I wanted to say Yes,
I
can show very just and reasonable cause why we should not be joined. I hardly know this girl. I’ve known her forever, but I don’t know her at all, why are you all rushing us into this? Why are you insisting that I become a man when I’m still not done being a boy, a father when I want to remain a son? Stop them, somebody, I thought,
stop
them! Papa, tell them I’m still your son, tell them there are still a boy’s worlds to conquer, there are still hoptoads to catch.
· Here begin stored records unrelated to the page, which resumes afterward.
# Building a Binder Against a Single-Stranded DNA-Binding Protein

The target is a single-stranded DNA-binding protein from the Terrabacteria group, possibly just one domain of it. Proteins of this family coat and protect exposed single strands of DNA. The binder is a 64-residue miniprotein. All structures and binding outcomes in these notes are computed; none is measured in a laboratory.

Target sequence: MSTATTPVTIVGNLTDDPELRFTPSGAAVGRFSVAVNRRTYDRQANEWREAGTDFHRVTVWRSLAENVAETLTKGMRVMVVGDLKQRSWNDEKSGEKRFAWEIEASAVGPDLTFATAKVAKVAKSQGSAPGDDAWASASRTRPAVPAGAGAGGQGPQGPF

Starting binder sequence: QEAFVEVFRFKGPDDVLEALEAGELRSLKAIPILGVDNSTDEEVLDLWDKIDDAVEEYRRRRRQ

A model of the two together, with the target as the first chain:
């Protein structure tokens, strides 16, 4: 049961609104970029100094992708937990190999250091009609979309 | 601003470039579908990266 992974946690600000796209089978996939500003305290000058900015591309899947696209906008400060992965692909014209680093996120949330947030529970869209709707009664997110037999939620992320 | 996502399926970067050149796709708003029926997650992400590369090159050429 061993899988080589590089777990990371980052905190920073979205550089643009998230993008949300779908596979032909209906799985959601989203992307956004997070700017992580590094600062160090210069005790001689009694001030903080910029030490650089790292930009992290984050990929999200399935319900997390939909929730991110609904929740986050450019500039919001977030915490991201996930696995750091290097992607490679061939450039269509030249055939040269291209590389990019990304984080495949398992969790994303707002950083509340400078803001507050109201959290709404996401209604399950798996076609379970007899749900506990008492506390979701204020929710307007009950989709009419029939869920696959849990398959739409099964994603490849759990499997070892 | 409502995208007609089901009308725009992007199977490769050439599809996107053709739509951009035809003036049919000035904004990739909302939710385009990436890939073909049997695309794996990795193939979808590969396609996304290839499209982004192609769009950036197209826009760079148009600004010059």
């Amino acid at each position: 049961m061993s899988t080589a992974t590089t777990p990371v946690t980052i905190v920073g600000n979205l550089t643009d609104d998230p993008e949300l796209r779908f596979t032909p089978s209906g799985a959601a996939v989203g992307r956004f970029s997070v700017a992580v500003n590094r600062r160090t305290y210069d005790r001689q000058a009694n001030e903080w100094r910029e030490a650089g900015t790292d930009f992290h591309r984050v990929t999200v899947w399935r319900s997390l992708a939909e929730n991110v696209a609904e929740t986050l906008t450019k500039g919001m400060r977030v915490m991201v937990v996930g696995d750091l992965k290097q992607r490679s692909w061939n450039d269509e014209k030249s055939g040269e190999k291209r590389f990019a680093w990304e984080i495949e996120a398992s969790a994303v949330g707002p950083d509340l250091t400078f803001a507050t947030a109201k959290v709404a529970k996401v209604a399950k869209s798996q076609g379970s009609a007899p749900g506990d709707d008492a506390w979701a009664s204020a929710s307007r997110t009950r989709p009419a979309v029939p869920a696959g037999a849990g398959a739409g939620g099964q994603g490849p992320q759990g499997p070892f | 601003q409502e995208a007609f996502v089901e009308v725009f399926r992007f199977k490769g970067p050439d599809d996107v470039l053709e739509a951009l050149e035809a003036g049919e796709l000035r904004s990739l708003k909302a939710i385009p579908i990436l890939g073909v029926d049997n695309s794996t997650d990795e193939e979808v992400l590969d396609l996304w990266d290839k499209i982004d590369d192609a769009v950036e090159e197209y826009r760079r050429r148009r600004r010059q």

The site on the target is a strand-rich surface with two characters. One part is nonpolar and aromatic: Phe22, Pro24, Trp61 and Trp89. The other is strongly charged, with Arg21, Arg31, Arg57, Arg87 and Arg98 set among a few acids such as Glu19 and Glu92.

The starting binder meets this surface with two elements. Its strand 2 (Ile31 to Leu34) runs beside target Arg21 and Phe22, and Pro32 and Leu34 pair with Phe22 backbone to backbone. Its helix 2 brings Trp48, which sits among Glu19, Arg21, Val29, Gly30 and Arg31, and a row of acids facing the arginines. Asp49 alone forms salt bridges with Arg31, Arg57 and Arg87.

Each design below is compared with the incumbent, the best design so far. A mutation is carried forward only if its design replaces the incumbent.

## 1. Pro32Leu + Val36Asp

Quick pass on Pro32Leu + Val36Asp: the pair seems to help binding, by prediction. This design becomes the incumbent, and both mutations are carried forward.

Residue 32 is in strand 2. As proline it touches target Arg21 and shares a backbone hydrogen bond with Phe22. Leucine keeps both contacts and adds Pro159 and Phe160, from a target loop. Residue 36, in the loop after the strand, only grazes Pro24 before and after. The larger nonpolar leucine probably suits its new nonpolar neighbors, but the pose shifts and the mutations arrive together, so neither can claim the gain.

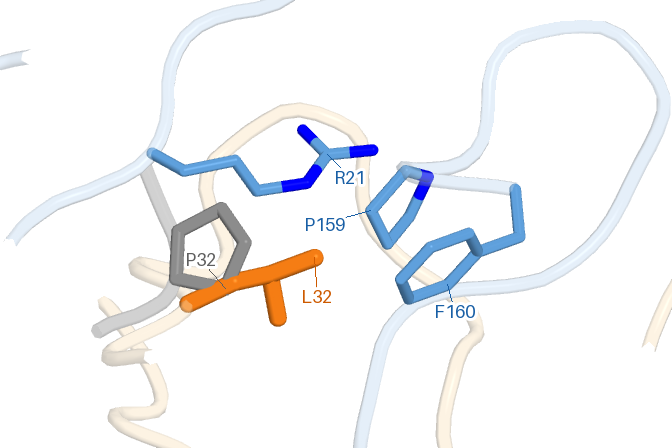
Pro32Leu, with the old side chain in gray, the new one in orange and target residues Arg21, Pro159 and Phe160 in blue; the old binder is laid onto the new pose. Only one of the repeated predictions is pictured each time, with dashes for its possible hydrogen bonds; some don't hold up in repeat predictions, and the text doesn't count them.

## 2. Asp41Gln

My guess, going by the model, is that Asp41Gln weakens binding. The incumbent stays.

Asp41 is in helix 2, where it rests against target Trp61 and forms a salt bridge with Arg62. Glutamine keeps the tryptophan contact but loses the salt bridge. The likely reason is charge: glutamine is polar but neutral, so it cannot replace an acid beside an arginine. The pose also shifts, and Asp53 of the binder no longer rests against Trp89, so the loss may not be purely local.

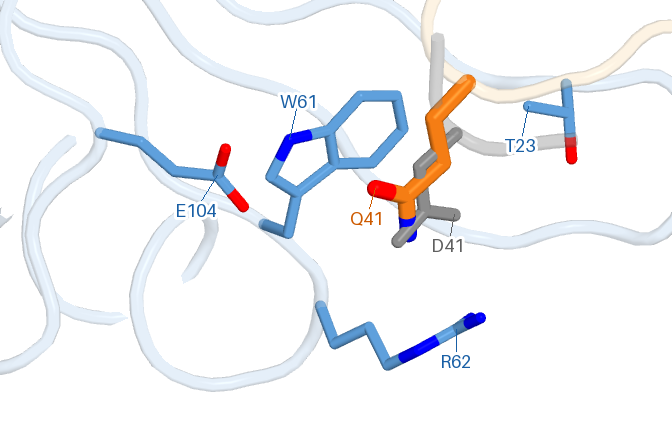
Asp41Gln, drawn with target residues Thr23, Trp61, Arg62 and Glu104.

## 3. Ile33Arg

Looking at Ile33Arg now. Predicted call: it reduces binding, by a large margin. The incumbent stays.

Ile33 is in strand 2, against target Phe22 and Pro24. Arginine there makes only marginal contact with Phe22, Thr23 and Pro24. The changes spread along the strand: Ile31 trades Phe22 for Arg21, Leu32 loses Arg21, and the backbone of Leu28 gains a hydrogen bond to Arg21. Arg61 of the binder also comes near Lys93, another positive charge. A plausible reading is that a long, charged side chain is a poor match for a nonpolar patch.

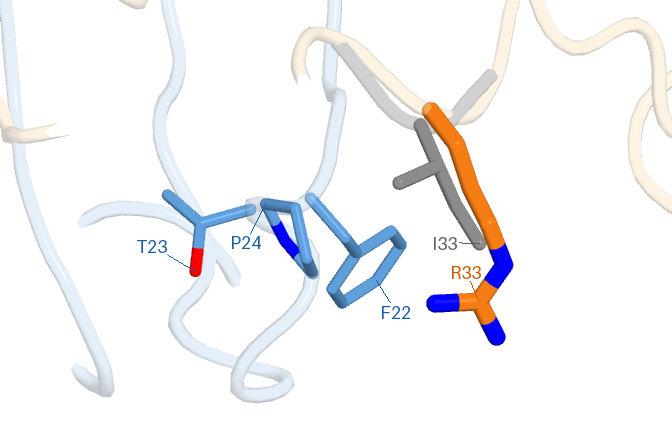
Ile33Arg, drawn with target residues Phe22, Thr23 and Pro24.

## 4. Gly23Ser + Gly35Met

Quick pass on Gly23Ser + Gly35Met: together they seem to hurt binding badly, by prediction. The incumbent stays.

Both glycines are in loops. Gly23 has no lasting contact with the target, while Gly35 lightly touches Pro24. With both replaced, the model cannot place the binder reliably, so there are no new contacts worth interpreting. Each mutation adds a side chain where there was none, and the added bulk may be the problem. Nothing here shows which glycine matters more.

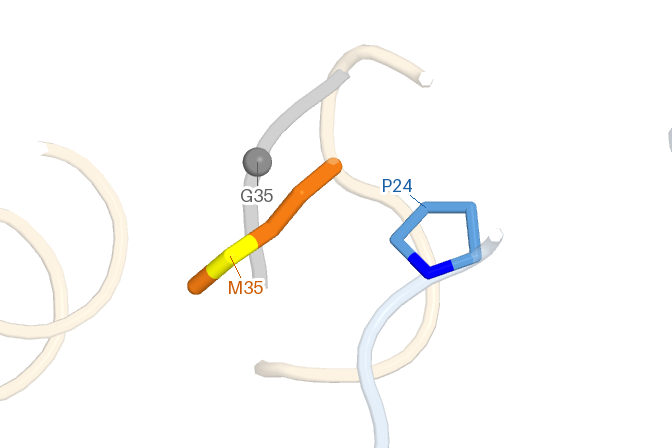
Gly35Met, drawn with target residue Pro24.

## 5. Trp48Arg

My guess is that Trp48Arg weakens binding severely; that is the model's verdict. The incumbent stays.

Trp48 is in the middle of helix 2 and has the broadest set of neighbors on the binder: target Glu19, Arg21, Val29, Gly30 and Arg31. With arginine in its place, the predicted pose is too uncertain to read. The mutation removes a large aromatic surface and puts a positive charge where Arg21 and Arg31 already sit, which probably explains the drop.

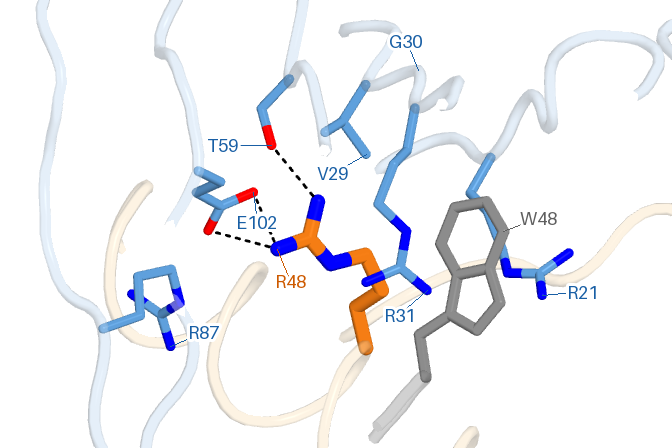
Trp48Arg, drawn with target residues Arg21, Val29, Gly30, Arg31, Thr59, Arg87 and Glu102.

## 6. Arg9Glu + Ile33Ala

“Who giveth this woman to be married to this man?” Reverend Boland asked, and Nancy’s father said, “I do,” gruflly, his two seconds on stage after eighteen years and one month of caring for his Nancy, feeding her, clothing her, loving her, all finished in the two words, “I do,” I give her to be married to this man, I do, his chance to stop it gone, wasn’t
anyone
going to stop it? Reverend Boland put Nancy’s right hand into my own right hand, and suddenly looked very solemn and frightening.
“Bertram Alfred Tyler...”
(My secret gone, he had given away my secret, he had given me one less thing to confide to Nancy, to bind her to me in the night.)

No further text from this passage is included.